MR. JUSTICE JACKSON: No, Neurath.

GISEVIUS: I very often discussed these matters personally with the officials of the Foreign Office, because they were of a particularly difficult nature, and because the officials of the Foreign Office were very indignant, I asked them repeatedly to put these matters before the Minister through the official channels. In addition, I gave as much material as I could to one of the closest collaborators of the Foreign Minister at that time, the Chief of Protocol, “Minister” Von Bülow-Schwante; and according to the information I received from Bülow-Schwante, he very often submitted that material to Neurath.

MR. JUSTICE JACKSON: Now, were certain of the collaborators close collaborators of Von Papen? Was Von Papen subject to action by the Gestapo?
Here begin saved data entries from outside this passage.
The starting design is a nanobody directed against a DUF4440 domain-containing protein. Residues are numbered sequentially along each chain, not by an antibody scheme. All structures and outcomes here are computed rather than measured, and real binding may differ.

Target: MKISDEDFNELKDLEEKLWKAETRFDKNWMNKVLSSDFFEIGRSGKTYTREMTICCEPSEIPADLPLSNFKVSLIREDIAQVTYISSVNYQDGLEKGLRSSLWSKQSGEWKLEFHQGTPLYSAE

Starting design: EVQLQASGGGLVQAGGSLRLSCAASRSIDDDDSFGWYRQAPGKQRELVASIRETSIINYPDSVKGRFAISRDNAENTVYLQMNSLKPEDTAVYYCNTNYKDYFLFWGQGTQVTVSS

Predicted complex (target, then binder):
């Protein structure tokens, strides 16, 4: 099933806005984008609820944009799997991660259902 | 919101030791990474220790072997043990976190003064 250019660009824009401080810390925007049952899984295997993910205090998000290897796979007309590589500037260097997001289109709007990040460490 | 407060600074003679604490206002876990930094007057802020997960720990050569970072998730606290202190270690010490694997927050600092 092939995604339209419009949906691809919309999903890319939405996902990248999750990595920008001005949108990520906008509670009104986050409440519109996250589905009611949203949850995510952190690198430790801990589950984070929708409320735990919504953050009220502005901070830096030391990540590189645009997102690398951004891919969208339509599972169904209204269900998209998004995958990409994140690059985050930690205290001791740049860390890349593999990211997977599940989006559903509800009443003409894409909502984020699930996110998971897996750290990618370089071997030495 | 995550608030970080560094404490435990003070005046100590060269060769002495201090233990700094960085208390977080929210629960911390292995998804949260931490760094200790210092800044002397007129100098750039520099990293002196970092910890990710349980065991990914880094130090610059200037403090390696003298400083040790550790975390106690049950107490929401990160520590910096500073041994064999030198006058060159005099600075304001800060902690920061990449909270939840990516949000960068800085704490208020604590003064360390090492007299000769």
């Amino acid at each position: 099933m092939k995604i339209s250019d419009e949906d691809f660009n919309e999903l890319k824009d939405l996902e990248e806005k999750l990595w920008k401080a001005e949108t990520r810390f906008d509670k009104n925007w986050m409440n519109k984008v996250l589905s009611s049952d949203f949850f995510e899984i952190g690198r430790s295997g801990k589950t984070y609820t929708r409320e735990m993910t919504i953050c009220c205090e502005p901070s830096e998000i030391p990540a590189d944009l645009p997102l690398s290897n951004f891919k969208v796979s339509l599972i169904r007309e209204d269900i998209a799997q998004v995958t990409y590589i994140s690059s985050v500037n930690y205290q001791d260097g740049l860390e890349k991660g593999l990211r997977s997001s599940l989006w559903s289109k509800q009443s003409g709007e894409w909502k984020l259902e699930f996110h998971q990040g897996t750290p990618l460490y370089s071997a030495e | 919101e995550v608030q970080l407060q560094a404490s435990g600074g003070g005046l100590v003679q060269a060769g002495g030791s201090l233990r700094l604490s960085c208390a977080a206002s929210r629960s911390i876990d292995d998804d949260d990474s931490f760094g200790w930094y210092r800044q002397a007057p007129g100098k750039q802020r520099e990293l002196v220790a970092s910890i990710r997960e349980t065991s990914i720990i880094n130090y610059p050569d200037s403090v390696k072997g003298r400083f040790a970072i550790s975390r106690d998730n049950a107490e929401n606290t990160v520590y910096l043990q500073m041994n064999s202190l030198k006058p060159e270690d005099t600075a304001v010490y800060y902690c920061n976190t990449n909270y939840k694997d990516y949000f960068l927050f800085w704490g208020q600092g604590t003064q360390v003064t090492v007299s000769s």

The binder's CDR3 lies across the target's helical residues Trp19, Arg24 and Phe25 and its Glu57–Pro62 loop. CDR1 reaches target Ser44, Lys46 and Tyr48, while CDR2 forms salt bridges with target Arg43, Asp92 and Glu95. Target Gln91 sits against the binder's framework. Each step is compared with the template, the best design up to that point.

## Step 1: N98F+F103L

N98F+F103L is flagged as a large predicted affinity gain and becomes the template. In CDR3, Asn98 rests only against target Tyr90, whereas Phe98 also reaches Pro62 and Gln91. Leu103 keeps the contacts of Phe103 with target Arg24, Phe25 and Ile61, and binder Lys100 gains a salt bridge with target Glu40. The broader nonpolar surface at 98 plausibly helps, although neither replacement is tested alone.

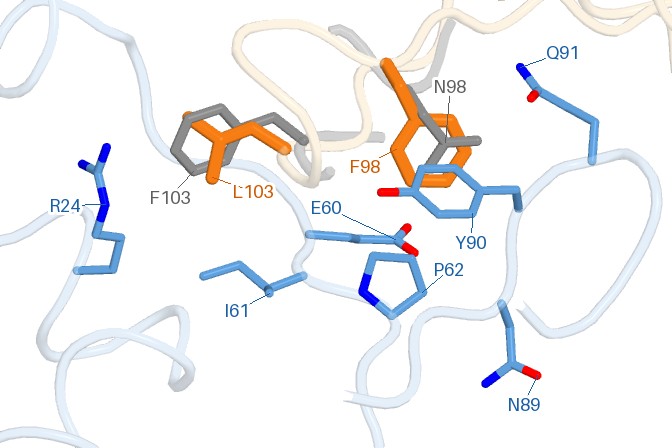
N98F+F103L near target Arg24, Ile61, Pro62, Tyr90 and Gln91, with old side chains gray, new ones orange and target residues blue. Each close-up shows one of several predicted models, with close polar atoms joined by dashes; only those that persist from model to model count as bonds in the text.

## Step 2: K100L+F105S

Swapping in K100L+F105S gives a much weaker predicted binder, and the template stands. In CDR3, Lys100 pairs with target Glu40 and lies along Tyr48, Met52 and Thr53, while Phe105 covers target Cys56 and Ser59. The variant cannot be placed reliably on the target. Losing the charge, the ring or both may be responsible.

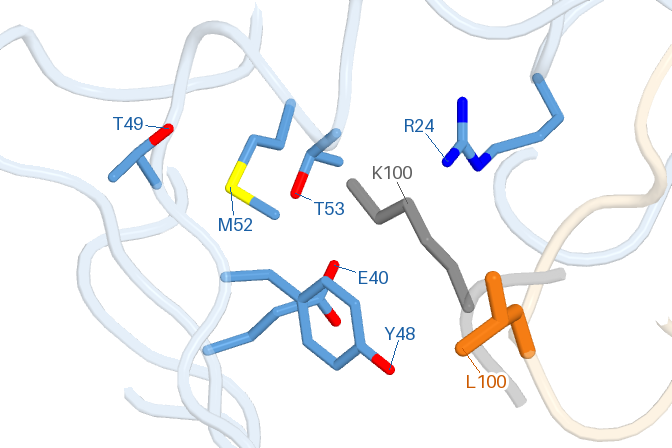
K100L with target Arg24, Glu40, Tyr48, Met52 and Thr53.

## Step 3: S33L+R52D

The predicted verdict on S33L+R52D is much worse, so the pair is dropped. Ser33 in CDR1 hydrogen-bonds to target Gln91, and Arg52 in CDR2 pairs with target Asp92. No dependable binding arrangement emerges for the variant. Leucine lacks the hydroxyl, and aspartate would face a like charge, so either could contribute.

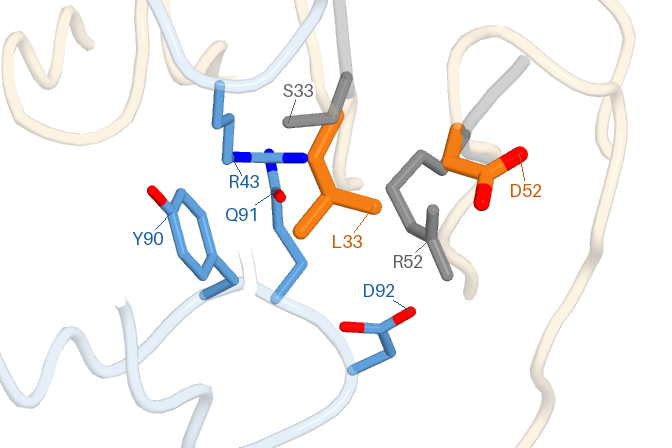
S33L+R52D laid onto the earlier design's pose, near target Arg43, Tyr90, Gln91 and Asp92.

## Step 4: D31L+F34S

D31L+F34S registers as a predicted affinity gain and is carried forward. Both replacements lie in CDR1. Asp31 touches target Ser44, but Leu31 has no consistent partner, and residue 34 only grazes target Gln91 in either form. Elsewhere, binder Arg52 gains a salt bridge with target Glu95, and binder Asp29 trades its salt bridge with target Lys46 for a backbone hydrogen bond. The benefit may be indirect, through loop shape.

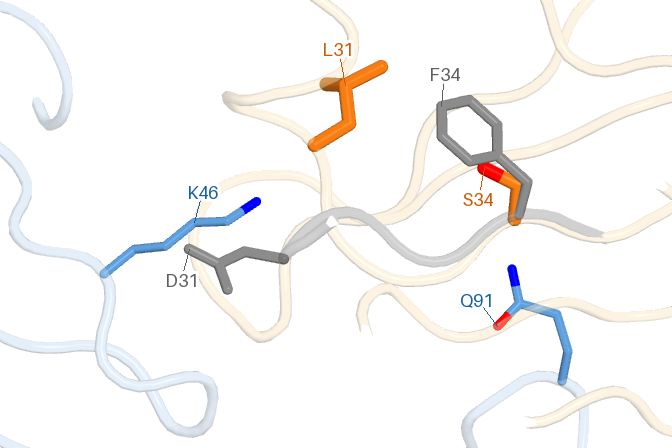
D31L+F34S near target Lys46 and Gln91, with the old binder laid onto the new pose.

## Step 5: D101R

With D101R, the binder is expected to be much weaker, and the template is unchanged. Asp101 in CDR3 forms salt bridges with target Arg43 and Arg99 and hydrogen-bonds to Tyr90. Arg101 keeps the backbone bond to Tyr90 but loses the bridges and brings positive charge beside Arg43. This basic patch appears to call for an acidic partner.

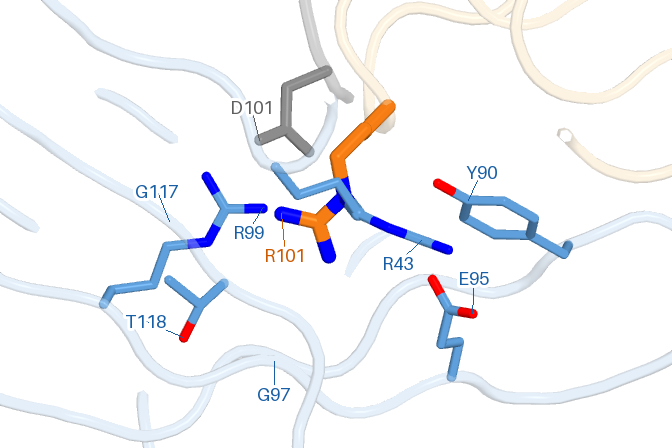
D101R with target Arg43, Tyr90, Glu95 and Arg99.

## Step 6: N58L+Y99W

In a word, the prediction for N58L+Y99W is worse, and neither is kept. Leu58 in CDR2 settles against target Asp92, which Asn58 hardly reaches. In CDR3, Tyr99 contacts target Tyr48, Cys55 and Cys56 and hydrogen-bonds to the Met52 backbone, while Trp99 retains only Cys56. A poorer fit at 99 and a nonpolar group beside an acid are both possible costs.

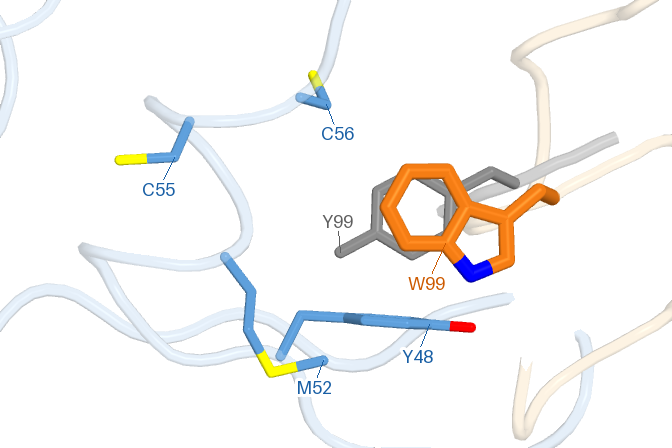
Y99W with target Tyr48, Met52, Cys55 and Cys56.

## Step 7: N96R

GISEVIUS: To start with, the entire group around Von Papen was continuously under surveillance by the Gestapo because in the earlier years there was an impression among great masses of people that Von Papen was a special advocate for decency and right. A large group collected around Von Papen and that, of course, was most carefully watched by the Gestapo. As the complaints, which Von Papen received by the score, were carefully compiled in his office, and as no doubt Von Papen quite often took these papers either to Göring or to the Hindenburg palace, the closest collaborators of Von Papen were especially suspected by the Gestapo. So it was that on 30 June 1934 Oberregierungsrat Von Bose, the closest collaborator of Von Papen, was shot dead in the doorway of Von Papen’s office. The two other colleagues of Von Papen were imprisoned, and the man who wrote Von Papen’s radio speeches, Edgar Jung, was arrested weeks before the 30th of June; and on the morning of 1 July, he was found murdered in a ditch along the highway near Oranienburg.

MR. JUSTICE JACKSON: Did Von Papen continue in office after that?

GISEVIUS: I have never heard that he resigned; and I know that very soon after the Austrian Chancellor Dollfuss was murdered, he was sent to Vienna as Hitler’s ambassador.

MR. JUSTICE JACKSON: Did he ever make any protests that you know of?

GISEVIUS: I personally heard of none at the time, although, we were naturally extremely eager to hear which minister would protest. However, no letter from Papen arrived at the Ministry of the Interior.

MR. JUSTICE JACKSON: Were some of his collaborators murdered after the Anschluss in Austria?

GISEVIUS: On the day of the Anschluss, when the SS entered Austria, Von Papen’s closest collaborator, Legation Counsellor Freiherr von Ketteler, was kidnapped by the Gestapo. We searched for him for weeks, until 3 or 4 weeks later his body was washed up on the banks of the Danube.